= What is being asked =
Go through the data below and return each line where the string "beside" occurs.
======== Data to process
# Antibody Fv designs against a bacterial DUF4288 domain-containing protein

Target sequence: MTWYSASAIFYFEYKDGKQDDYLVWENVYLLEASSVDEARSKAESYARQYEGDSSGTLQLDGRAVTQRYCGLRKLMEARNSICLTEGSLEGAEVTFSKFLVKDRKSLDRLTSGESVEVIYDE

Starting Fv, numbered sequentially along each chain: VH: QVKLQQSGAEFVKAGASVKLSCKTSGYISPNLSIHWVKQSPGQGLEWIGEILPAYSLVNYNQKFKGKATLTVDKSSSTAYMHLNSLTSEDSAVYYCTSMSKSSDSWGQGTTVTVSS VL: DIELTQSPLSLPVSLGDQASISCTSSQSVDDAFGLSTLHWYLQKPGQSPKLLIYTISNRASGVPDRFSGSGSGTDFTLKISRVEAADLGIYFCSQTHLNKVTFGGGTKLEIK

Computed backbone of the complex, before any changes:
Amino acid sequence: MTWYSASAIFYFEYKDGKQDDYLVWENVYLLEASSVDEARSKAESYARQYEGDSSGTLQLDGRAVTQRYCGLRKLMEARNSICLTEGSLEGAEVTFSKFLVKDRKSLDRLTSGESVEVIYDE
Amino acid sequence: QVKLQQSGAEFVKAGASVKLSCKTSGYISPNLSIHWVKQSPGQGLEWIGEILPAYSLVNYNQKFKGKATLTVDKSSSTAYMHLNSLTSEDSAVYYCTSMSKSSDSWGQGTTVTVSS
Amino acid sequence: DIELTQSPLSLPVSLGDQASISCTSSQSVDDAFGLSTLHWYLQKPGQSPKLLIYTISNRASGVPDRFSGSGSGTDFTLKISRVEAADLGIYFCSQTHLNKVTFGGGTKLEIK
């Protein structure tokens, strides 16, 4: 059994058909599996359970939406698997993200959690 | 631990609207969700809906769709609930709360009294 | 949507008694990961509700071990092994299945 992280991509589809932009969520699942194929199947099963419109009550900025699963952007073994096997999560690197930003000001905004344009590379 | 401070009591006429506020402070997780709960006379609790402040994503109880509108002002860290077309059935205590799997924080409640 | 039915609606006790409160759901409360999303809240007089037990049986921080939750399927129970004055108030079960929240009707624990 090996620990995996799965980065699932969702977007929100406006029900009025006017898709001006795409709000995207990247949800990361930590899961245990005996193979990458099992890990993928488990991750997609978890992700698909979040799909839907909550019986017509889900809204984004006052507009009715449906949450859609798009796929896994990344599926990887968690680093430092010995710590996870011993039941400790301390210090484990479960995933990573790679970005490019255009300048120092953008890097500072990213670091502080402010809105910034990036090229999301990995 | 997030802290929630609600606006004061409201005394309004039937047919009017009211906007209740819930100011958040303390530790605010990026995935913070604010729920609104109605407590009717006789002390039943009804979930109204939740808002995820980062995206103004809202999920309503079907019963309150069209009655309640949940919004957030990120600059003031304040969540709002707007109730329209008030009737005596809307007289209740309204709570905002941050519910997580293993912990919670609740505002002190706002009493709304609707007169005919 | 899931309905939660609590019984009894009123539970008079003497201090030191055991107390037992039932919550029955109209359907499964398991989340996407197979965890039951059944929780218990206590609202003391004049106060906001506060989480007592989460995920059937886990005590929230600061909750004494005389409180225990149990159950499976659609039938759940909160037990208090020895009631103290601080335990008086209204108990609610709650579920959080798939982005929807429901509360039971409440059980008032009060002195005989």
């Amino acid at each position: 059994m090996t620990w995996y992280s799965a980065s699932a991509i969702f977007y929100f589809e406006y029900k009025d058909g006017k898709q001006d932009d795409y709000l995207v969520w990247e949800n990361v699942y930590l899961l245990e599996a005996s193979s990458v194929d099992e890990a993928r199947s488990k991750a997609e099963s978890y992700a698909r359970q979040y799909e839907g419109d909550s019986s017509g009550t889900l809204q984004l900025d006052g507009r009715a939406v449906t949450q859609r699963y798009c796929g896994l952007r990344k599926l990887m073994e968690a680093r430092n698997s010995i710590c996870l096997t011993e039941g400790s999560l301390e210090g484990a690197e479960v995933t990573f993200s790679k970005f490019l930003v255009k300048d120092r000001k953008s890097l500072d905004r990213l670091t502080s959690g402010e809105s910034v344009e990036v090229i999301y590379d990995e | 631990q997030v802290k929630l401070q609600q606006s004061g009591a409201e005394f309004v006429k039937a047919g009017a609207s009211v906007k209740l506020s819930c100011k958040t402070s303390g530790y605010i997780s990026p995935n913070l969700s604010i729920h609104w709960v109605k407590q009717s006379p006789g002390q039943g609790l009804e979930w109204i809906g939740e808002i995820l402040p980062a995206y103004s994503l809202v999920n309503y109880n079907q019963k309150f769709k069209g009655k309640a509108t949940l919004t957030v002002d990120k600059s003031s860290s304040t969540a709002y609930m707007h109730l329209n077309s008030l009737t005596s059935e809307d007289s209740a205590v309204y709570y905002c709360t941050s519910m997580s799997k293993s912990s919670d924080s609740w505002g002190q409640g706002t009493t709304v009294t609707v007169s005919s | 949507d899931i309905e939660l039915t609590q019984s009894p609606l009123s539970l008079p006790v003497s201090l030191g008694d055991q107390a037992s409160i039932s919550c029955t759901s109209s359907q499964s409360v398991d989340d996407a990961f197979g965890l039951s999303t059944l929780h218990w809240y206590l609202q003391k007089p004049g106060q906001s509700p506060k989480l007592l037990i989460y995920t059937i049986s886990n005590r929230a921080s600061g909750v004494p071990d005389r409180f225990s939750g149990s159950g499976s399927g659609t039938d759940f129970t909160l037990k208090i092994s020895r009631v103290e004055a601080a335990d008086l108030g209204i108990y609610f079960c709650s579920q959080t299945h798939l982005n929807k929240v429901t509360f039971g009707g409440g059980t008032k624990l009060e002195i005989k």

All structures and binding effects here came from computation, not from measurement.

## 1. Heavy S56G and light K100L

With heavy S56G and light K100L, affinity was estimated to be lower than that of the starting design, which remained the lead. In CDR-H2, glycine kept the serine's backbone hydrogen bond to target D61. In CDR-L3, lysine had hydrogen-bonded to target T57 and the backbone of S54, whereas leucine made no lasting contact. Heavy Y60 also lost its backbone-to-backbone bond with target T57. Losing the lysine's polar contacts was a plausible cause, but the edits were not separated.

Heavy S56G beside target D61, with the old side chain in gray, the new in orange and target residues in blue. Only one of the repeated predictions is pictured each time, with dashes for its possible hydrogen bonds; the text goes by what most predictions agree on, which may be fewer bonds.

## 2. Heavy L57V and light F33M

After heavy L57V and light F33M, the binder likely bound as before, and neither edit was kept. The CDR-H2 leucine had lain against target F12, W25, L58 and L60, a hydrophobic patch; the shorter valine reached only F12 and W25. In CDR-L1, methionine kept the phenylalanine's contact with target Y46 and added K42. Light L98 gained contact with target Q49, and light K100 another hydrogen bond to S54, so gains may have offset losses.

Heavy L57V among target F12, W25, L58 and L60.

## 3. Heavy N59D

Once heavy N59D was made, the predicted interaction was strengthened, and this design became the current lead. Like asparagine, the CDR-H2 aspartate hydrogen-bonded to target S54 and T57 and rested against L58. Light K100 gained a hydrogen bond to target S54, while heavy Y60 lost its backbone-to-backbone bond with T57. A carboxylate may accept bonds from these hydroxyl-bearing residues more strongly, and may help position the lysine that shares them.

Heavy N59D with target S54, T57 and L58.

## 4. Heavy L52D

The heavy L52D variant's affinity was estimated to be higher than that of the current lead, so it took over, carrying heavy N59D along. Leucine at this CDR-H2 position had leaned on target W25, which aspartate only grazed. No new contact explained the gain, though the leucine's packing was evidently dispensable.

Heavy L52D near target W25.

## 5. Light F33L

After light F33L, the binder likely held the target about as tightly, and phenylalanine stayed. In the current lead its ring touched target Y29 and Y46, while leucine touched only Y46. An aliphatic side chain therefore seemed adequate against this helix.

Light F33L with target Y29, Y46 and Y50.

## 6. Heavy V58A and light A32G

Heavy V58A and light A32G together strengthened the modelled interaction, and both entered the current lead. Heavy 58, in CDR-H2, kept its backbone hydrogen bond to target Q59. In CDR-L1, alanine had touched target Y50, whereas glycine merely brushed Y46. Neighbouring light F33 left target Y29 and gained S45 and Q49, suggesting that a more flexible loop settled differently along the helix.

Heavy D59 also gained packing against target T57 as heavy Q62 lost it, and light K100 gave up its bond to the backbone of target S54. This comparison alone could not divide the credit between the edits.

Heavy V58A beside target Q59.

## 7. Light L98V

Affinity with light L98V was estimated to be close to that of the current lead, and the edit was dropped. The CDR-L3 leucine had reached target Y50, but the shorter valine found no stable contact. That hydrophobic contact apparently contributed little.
================
= Solution to the exercise =
Heavy S56G beside target D61, with the old side chain in gray, the new in orange and target residues in blue. Only one of the repeated predictions is pictured each time, with dashes for its possible hydrogen bonds; the text goes by what most predictions agree on, which may be fewer bonds.
Heavy V58A beside target Q59.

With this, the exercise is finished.